Qualche giorno fa ero a una festa, e mentre prendevo qualcosa da mangiare al buffet, ho sentito un signore che parlava in arabo. Quell‘arabo. L’arabo che riempiva le mie giornate a Gerusalemme. Gli ho chiesto di dov’era, mi ha risposto “Palestina”.
Non so descrivere cosa mi ha preso. Gioia, pienezza, nostalgia, malinconia, amore – tutto in un mix potente. Quando gli ho detto che ho vissuto in Palestina per quasi cinque anni, mi ha presentato una coppia palestinese che era alla festa con lui. Mi sono sentita come una bimba che ritrova un giocattolo che aveva perso. Abbiamo chiacchierato tantissimo, e ci siamo raccontati cosa facciamo in Indonesia.
Ero come affamata: il viso di lei, che mi ricordava tante grandi donne palestinesi che ho incontrato là, il suo “yaani”, questo splendido intercalare arabo, il modo di lui di ascoltarmi, piegando leggermente la testa di lato e fissando un punto davanti a sè, tutto mi ha riportato a quell‘atmosfera, a quelle persone, che mi mancano così tanto ogni giorno.
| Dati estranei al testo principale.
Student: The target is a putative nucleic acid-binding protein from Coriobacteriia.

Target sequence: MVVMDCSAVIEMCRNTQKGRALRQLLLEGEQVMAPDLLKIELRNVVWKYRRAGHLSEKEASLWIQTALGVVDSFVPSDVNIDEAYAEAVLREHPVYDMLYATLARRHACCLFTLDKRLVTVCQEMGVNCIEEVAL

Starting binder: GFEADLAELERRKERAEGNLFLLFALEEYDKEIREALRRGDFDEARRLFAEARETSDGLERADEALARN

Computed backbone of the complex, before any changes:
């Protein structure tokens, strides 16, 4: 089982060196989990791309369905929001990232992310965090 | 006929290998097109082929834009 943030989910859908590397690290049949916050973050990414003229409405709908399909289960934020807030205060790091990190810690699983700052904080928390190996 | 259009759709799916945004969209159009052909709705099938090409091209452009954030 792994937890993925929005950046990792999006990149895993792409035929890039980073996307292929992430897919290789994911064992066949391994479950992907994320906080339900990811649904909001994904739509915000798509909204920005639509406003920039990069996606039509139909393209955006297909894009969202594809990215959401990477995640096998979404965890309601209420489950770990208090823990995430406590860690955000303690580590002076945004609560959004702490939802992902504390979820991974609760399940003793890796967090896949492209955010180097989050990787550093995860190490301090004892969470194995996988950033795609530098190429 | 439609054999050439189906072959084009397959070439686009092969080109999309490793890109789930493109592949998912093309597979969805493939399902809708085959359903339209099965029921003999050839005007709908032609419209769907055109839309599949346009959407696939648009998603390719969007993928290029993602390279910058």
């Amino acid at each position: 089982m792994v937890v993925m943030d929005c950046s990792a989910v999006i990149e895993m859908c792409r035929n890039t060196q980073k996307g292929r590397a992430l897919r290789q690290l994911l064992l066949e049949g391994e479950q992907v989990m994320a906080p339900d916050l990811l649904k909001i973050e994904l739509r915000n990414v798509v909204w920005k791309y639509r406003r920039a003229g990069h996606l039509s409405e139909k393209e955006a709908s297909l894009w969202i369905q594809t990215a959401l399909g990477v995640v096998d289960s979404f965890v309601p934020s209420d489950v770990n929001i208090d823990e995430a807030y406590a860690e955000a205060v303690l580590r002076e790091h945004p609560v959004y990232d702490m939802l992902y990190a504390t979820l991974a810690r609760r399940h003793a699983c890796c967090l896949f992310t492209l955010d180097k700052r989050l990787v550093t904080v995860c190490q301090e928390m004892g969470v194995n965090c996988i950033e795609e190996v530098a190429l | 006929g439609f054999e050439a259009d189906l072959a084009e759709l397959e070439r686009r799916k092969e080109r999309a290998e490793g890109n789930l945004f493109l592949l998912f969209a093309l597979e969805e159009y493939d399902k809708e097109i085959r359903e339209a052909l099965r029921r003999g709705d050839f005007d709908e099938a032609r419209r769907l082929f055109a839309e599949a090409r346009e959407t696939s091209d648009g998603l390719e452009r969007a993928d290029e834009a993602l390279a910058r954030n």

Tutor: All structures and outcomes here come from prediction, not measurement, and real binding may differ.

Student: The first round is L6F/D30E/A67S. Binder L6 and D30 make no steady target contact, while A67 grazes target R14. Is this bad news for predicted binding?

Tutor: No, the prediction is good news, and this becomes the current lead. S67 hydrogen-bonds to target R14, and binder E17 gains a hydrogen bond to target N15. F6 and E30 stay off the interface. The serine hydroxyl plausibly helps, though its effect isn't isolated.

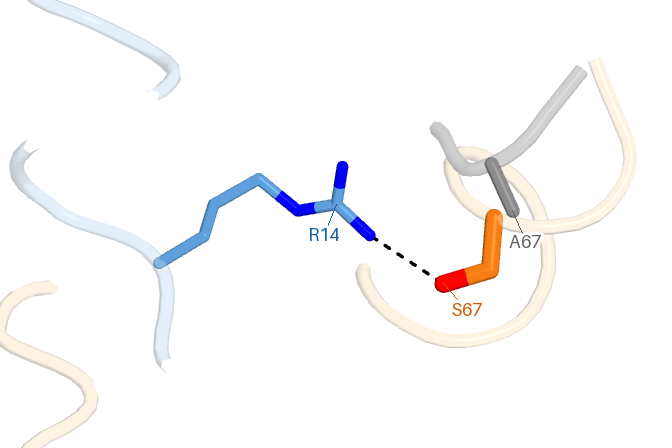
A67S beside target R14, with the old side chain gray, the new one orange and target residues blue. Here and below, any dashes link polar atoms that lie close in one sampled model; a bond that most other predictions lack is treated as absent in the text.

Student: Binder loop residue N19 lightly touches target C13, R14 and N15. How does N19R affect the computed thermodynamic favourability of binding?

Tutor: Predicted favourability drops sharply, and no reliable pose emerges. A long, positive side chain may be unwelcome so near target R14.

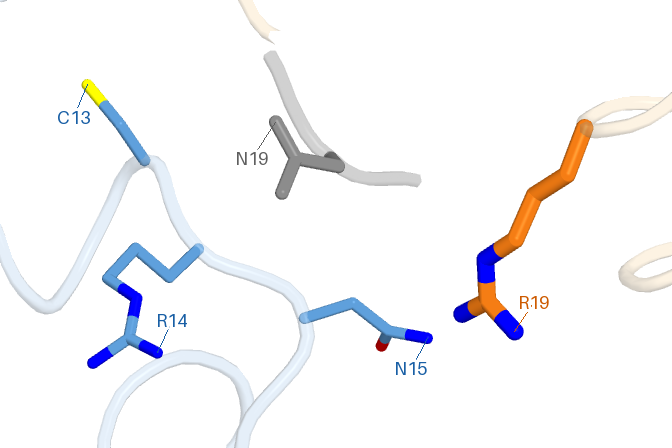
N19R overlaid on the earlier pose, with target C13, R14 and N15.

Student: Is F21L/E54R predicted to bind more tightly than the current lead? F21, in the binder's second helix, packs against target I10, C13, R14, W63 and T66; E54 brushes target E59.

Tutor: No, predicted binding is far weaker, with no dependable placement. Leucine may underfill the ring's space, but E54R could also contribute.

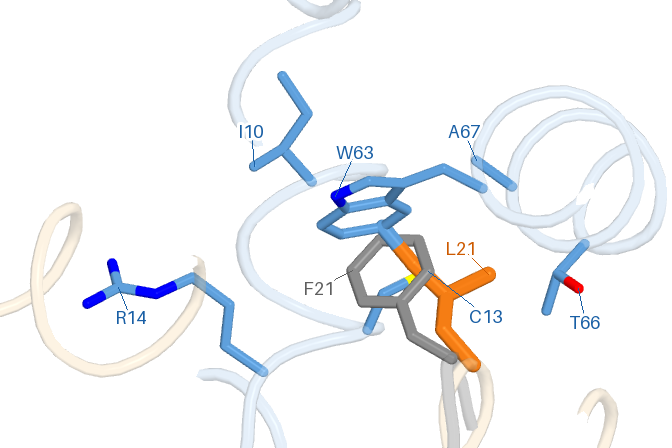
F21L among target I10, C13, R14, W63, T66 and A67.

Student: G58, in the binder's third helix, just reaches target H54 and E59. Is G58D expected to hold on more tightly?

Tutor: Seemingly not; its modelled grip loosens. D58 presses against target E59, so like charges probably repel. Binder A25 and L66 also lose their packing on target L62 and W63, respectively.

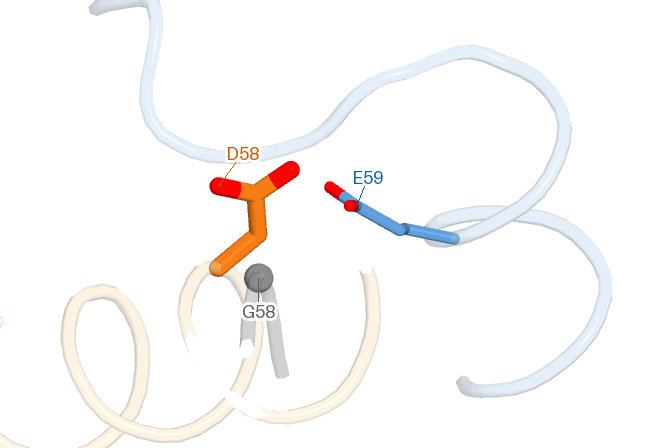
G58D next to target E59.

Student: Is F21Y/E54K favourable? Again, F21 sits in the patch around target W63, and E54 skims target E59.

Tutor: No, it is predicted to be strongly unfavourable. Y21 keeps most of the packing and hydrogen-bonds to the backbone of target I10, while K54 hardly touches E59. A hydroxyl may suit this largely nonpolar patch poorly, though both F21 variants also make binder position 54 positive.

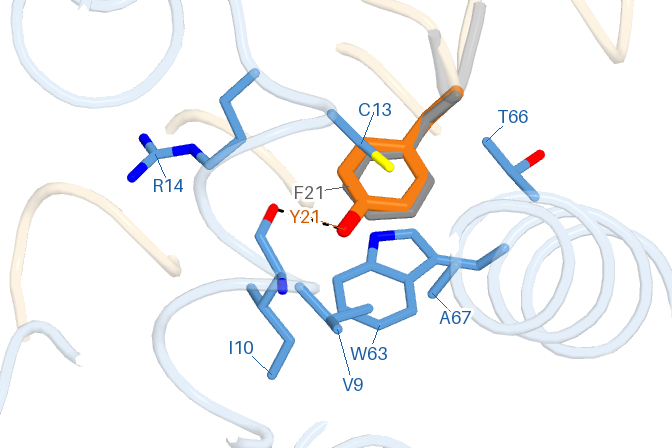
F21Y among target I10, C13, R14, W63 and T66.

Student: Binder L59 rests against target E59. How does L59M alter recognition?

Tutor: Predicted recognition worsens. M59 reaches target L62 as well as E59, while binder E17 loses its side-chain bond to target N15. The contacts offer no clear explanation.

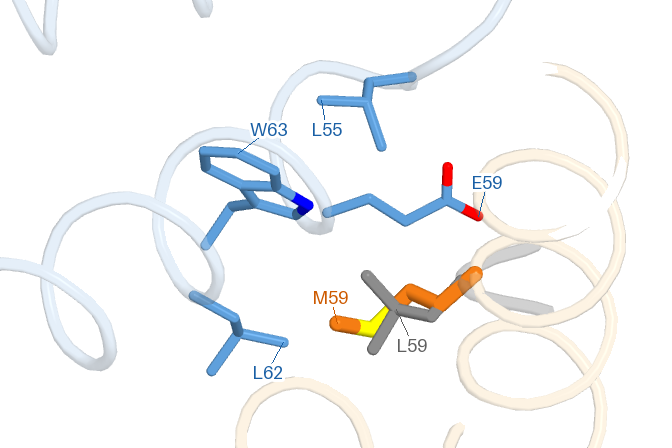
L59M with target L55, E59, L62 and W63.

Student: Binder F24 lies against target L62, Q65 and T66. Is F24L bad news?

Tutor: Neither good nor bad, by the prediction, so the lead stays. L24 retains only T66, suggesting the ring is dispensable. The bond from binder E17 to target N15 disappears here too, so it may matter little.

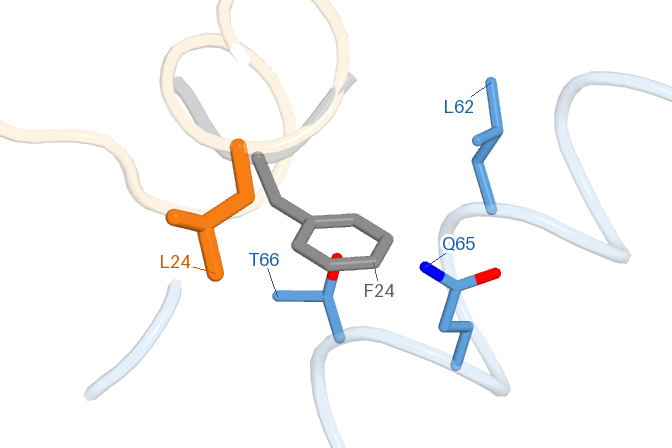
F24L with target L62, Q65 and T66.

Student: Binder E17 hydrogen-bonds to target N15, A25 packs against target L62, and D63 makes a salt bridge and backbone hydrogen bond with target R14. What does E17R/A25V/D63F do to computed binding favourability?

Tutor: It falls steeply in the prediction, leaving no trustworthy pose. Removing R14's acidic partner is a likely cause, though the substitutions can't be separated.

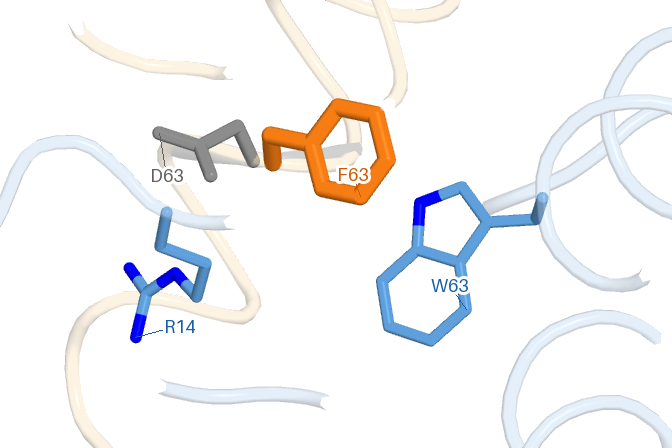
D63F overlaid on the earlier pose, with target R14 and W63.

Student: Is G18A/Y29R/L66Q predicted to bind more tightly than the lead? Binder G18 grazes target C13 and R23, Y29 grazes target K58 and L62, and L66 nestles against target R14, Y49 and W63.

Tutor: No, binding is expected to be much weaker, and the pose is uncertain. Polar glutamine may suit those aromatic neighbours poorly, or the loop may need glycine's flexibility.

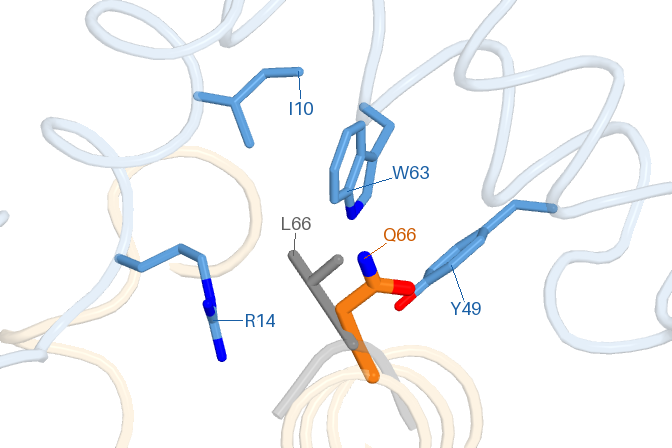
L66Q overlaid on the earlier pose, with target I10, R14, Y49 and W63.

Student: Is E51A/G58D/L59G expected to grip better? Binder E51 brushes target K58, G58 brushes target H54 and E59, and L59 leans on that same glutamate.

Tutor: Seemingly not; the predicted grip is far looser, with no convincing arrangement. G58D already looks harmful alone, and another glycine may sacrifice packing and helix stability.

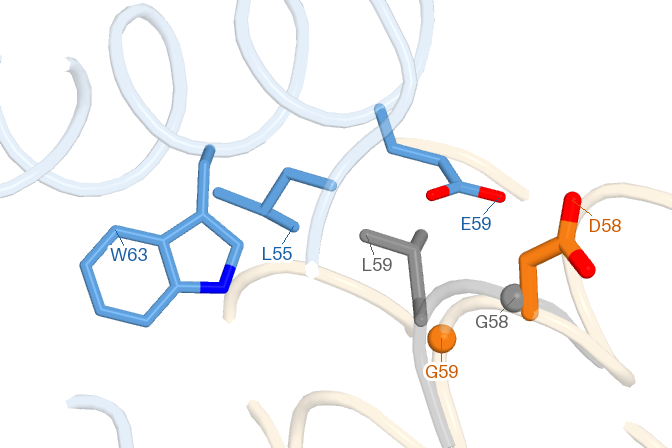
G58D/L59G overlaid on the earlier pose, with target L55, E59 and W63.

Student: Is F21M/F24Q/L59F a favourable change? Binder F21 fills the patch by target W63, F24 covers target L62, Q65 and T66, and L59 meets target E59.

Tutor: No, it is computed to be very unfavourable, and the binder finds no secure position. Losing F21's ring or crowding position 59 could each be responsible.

Ho vissuto in molti paesi, e in alcuni di questi per lunghi periodi, e naturalmente mi sono portata via ricordi e sentimenti legati a ognuno di questi. Anche se il tempo sbiadisce la freschezza delle sensazioni che ogni posto mi ha regalato, so che dentro di me sono un puzzle formato da tutte le vari situazioni e atmosfere che ho assorbito vivendo in loro.
Con la Palestina, però, è diverso. E’ più forte, più potente. Il legame che sento con questa terra e la sua gente è più profondo. L’esperienza mi ha toccata e cambiata in modi che non riesco neanche a spiegare. So che è un sentimento condiviso da chiunque abbia passato un periodo in Palestina e visto coi propri occhi cosa sta succedendo. Ci si porta via un’immensa malinconia, un fortissimo legame fatto di indignazione, solidarietà, amore e dolore, che, ne sono certa, mi accompagnerà per sempre.